TASK REQUIREMENTS
Transcribe only the lines of the listing below from the one holding "Interviewer: Could VH" through the one holding "Designer: Yes, a far", inclusive, without any change.

SOURCE INFORMATION
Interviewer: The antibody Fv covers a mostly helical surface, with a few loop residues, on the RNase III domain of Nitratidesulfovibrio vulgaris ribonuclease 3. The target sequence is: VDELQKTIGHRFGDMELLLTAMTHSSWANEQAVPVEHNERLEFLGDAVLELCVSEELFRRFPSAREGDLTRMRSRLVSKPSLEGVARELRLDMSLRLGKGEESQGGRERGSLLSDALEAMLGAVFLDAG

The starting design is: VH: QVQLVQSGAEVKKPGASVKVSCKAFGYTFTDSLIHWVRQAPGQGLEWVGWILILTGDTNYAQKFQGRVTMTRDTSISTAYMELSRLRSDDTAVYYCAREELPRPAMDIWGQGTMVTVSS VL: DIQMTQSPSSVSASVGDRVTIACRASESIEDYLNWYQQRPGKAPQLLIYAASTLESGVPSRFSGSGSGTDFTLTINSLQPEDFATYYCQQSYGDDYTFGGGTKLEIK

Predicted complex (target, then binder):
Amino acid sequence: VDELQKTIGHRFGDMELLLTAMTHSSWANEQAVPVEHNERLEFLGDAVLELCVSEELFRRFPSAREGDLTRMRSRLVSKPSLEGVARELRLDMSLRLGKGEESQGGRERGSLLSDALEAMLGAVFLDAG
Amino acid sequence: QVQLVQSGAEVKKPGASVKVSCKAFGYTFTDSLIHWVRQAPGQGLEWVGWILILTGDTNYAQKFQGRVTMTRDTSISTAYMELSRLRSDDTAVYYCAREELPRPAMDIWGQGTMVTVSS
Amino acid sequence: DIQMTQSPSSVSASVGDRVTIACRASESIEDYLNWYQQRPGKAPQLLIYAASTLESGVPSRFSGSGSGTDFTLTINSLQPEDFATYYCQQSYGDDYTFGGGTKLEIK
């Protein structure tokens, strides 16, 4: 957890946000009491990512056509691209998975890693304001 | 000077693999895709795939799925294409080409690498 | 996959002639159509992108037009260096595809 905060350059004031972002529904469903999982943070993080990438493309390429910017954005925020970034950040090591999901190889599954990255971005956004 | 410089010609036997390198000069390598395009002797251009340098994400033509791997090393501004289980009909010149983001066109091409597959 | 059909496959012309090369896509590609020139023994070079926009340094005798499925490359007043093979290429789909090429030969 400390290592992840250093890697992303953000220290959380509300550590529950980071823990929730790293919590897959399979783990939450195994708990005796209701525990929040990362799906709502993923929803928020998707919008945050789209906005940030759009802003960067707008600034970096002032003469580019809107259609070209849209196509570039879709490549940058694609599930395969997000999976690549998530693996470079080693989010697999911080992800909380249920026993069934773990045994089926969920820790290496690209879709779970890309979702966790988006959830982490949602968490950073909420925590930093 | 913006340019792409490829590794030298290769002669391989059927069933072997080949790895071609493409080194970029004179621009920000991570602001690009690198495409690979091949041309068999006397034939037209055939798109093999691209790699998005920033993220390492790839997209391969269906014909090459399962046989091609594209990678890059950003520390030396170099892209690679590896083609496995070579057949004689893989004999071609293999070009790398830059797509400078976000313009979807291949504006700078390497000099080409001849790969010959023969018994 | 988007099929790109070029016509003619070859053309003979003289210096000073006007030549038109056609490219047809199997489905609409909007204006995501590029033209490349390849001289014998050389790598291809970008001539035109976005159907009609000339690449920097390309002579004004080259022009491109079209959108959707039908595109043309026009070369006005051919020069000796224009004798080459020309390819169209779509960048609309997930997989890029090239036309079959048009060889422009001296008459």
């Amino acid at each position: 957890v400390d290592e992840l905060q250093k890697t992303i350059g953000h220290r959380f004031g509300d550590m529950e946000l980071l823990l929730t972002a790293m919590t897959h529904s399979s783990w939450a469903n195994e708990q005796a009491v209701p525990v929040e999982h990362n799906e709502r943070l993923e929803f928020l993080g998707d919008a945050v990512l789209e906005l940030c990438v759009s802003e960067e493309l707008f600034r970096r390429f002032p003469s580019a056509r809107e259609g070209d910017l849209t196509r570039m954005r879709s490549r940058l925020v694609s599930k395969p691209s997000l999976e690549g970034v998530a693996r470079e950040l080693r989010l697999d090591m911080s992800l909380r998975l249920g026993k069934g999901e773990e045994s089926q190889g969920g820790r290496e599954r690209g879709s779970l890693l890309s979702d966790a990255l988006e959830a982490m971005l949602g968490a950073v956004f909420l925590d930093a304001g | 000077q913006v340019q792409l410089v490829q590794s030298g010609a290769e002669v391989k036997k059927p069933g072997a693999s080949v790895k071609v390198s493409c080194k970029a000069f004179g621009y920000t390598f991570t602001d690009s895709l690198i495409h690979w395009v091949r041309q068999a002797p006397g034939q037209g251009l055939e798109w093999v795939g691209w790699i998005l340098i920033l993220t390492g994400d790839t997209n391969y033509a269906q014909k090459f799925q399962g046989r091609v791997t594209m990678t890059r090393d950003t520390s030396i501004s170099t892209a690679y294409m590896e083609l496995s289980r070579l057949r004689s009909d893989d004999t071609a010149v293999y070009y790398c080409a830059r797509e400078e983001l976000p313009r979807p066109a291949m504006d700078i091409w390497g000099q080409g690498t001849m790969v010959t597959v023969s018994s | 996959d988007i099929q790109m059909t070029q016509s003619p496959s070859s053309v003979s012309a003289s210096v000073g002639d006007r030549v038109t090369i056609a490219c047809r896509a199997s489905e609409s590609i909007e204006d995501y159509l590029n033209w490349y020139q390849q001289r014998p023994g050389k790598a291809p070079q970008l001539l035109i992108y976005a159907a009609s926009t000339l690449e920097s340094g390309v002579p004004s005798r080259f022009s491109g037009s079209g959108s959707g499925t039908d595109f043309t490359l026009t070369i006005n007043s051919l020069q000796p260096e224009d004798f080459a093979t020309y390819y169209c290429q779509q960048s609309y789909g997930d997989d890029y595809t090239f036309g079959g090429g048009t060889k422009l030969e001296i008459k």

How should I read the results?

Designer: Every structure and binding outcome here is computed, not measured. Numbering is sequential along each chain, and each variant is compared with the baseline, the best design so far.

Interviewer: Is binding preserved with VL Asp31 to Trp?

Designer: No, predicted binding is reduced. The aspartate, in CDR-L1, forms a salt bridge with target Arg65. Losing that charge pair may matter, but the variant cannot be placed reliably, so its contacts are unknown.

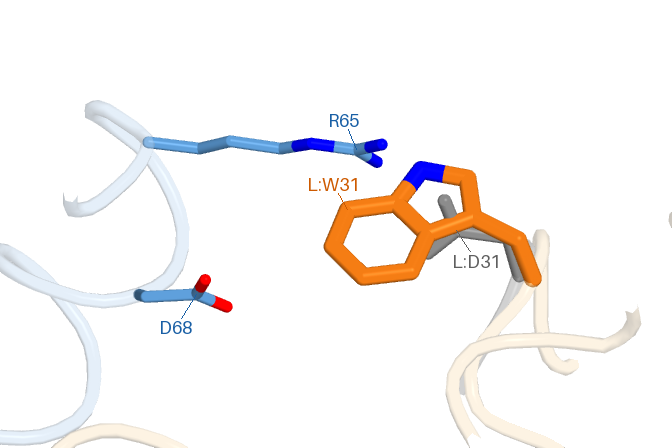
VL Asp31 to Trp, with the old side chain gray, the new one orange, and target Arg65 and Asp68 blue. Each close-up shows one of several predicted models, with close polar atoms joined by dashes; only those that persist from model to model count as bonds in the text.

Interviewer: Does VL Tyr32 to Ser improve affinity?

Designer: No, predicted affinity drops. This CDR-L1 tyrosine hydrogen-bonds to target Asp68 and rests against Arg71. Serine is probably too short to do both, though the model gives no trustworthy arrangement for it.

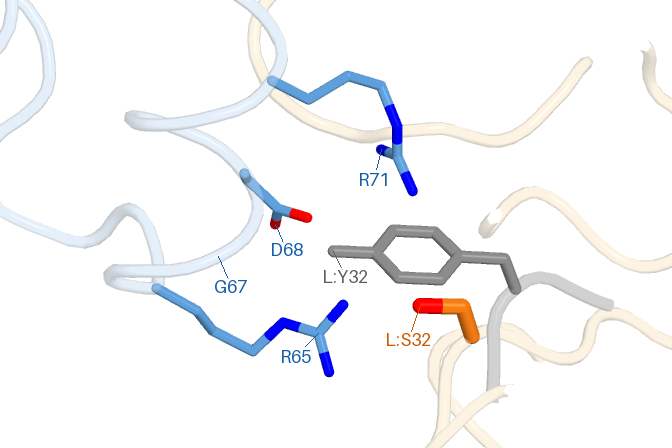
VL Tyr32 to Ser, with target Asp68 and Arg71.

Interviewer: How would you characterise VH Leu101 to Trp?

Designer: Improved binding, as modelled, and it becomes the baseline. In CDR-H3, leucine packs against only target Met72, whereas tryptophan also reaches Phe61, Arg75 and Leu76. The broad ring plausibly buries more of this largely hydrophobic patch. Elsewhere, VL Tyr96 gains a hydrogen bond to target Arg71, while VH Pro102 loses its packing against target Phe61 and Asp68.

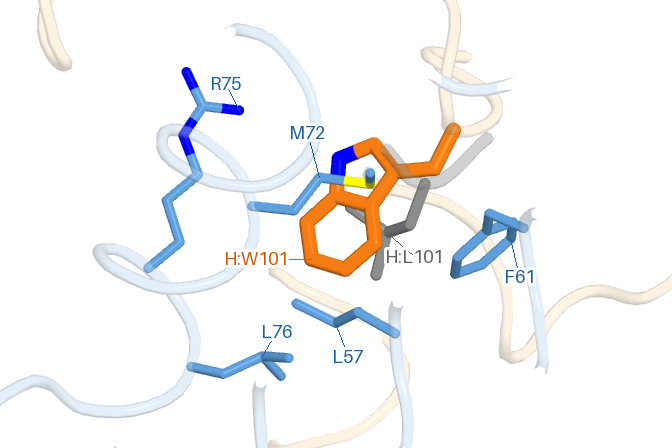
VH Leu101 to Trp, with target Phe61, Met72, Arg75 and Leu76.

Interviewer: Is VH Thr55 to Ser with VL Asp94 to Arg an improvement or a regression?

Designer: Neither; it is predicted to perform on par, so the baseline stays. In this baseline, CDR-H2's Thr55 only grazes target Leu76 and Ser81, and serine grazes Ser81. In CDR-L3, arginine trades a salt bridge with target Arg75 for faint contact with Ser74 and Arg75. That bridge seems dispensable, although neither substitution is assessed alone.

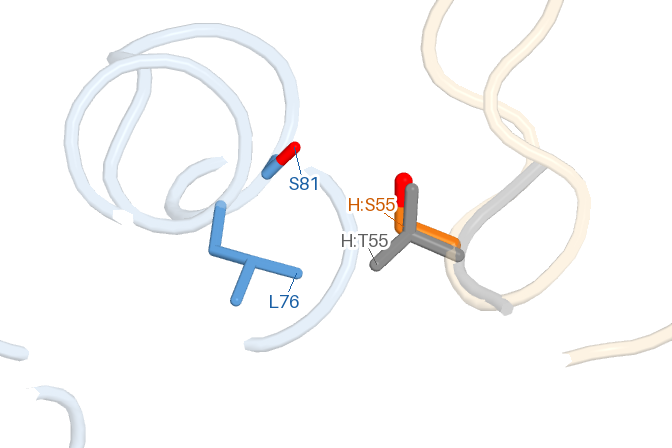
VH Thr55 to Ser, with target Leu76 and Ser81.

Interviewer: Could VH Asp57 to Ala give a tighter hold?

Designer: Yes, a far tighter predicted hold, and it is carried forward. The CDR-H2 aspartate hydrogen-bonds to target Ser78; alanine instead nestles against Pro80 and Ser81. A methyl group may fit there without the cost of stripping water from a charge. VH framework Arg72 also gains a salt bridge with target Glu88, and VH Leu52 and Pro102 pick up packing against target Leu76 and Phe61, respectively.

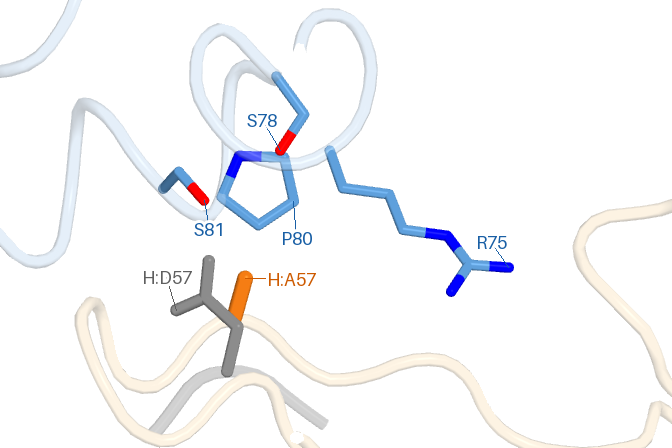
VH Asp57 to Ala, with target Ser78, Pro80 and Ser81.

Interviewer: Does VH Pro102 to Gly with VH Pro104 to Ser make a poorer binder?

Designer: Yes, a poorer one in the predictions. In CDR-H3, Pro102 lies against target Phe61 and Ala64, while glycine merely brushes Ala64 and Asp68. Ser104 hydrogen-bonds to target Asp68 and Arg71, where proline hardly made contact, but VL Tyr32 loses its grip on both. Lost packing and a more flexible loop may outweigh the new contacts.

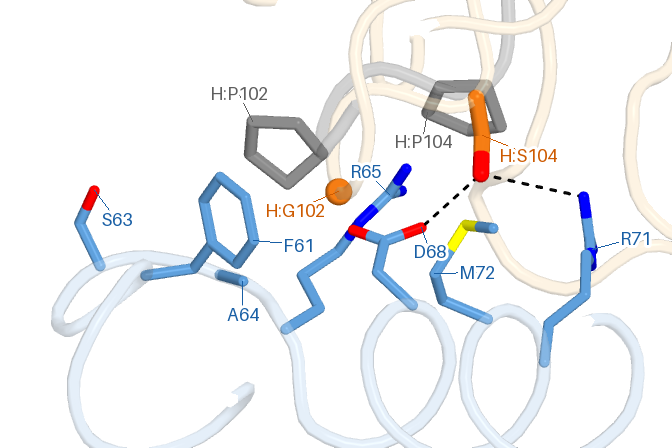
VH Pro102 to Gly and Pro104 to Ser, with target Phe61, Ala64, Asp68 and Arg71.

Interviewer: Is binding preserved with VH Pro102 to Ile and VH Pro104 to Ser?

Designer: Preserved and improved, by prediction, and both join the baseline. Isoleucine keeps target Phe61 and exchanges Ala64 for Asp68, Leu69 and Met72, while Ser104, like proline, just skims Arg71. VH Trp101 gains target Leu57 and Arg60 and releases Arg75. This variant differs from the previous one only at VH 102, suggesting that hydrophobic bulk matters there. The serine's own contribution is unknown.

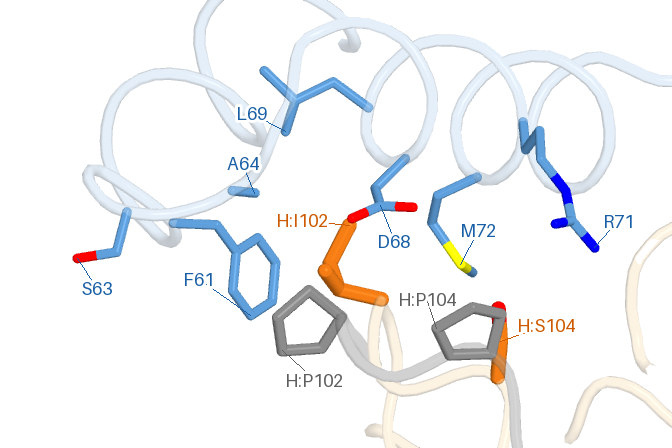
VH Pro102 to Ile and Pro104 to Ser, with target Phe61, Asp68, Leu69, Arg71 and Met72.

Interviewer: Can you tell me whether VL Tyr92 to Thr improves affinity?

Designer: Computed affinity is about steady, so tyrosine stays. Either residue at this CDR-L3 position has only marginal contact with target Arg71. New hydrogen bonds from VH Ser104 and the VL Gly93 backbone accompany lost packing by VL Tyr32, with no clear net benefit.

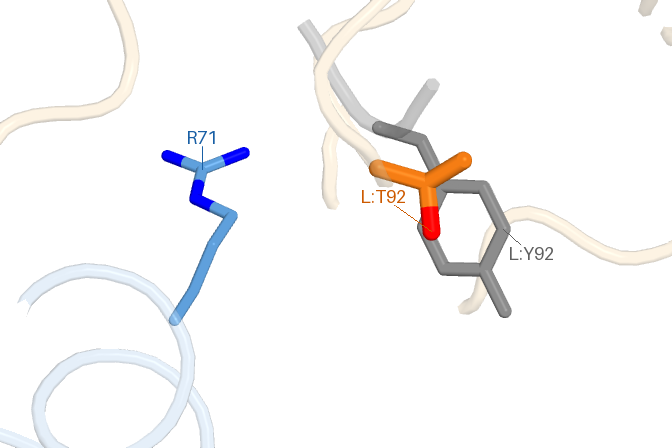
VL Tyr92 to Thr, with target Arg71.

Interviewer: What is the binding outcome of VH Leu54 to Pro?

SOLUTION
Interviewer: Could VH Asp57 to Ala give a tighter hold?

Designer: Yes, a far tighter predicted hold, and it is carried forward. The CDR-H2 aspartate hydrogen-bonds to target Ser78; alanine instead nestles against Pro80 and Ser81. A methyl group may fit there without the cost of stripping water from a charge. VH framework Arg72 also gains a salt bridge with target Glu88, and VH Leu52 and Pro102 pick up packing against target Leu76 and Phe61, respectively.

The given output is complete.